→ Your instructions
All of the data must be output without alteration.

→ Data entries
────────

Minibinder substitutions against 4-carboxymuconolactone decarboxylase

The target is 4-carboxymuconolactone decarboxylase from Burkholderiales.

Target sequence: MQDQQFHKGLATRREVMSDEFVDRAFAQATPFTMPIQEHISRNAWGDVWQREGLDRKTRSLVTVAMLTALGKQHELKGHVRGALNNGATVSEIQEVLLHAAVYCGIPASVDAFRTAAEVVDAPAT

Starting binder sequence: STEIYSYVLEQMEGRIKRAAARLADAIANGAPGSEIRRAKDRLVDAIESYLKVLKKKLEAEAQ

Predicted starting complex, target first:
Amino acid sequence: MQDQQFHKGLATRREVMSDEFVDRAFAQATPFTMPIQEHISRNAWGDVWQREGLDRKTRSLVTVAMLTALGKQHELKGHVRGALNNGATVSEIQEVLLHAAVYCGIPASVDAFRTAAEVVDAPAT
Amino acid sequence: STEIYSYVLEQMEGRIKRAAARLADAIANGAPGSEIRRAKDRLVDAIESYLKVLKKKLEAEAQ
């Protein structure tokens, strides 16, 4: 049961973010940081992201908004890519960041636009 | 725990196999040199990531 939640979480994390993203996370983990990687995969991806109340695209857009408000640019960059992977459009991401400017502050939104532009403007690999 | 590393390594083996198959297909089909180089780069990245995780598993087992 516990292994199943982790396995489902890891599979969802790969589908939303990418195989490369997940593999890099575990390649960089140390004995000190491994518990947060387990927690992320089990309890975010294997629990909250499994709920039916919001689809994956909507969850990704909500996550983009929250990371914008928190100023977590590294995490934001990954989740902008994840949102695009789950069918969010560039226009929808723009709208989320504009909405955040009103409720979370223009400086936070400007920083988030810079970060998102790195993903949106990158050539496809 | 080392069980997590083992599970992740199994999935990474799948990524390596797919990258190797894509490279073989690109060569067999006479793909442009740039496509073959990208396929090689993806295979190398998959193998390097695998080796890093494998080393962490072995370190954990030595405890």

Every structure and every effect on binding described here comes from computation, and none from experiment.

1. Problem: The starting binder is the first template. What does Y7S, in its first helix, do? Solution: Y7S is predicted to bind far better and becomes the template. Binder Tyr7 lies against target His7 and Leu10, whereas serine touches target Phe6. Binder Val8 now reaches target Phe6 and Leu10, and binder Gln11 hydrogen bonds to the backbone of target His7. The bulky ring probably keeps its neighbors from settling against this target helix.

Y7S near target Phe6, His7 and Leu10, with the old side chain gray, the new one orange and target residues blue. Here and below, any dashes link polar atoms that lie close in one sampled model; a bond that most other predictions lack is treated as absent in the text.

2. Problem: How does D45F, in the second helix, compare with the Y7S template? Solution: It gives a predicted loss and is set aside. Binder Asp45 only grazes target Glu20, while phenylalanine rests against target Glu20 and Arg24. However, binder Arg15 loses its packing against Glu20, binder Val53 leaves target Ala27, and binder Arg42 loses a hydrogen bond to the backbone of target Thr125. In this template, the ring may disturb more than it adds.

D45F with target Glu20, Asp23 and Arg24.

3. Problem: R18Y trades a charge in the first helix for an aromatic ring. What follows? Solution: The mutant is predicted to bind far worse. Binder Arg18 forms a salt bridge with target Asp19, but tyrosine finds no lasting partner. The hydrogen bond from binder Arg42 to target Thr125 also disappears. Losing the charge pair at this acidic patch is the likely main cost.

────────

→ Expected output
Minibinder substitutions against 4-carboxymuconolactone decarboxylase

The target is 4-carboxymuconolactone decarboxylase from Burkholderiales.

Target sequence: MQDQQFHKGLATRREVMSDEFVDRAFAQATPFTMPIQEHISRNAWGDVWQREGLDRKTRSLVTVAMLTALGKQHELKGHVRGALNNGATVSEIQEVLLHAAVYCGIPASVDAFRTAAEVVDAPAT

Starting binder sequence: STEIYSYVLEQMEGRIKRAAARLADAIANGAPGSEIRRAKDRLVDAIESYLKVLKKKLEAEAQ

Predicted starting complex, target first:
Amino acid sequence: MQDQQFHKGLATRREVMSDEFVDRAFAQATPFTMPIQEHISRNAWGDVWQREGLDRKTRSLVTVAMLTALGKQHELKGHVRGALNNGATVSEIQEVLLHAAVYCGIPASVDAFRTAAEVVDAPAT
Amino acid sequence: STEIYSYVLEQMEGRIKRAAARLADAIANGAPGSEIRRAKDRLVDAIESYLKVLKKKLEAEAQ
């Protein structure tokens, strides 16, 4: 049961973010940081992201908004890519960041636009 | 725990196999040199990531 939640979480994390993203996370983990990687995969991806109340695209857009408000640019960059992977459009991401400017502050939104532009403007690999 | 590393390594083996198959297909089909180089780069990245995780598993087992 516990292994199943982790396995489902890891599979969802790969589908939303990418195989490369997940593999890099575990390649960089140390004995000190491994518990947060387990927690992320089990309890975010294997629990909250499994709920039916919001689809994956909507969850990704909500996550983009929250990371914008928190100023977590590294995490934001990954989740902008994840949102695009789950069918969010560039226009929808723009709208989320504009909405955040009103409720979370223009400086936070400007920083988030810079970060998102790195993903949106990158050539496809 | 080392069980997590083992599970992740199994999935990474799948990524390596797919990258190797894509490279073989690109060569067999006479793909442009740039496509073959990208396929090689993806295979190398998959193998390097695998080796890093494998080393962490072995370190954990030595405890």

Every structure and every effect on binding described here comes from computation, and none from experiment.

1. Problem: The starting binder is the first template. What does Y7S, in its first helix, do? Solution: Y7S is predicted to bind far better and becomes the template. Binder Tyr7 lies against target His7 and Leu10, whereas serine touches target Phe6. Binder Val8 now reaches target Phe6 and Leu10, and binder Gln11 hydrogen bonds to the backbone of target His7. The bulky ring probably keeps its neighbors from settling against this target helix.

Y7S near target Phe6, His7 and Leu10, with the old side chain gray, the new one orange and target residues blue. Here and below, any dashes link polar atoms that lie close in one sampled model; a bond that most other predictions lack is treated as absent in the text.

2. Problem: How does D45F, in the second helix, compare with the Y7S template? Solution: It gives a predicted loss and is set aside. Binder Asp45 only grazes target Glu20, while phenylalanine rests against target Glu20 and Arg24. However, binder Arg15 loses its packing against Glu20, binder Val53 leaves target Ala27, and binder Arg42 loses a hydrogen bond to the backbone of target Thr125. In this template, the ring may disturb more than it adds.

D45F with target Glu20, Asp23 and Arg24.

3. Problem: R18Y trades a charge in the first helix for an aromatic ring. What follows? Solution: The mutant is predicted to bind far worse. Binder Arg18 forms a salt bridge with target Asp19, but tyrosine finds no lasting partner. The hydrogen bond from binder Arg42 to target Thr125 also disappears. Losing the charge pair at this acidic patch is the likely main cost.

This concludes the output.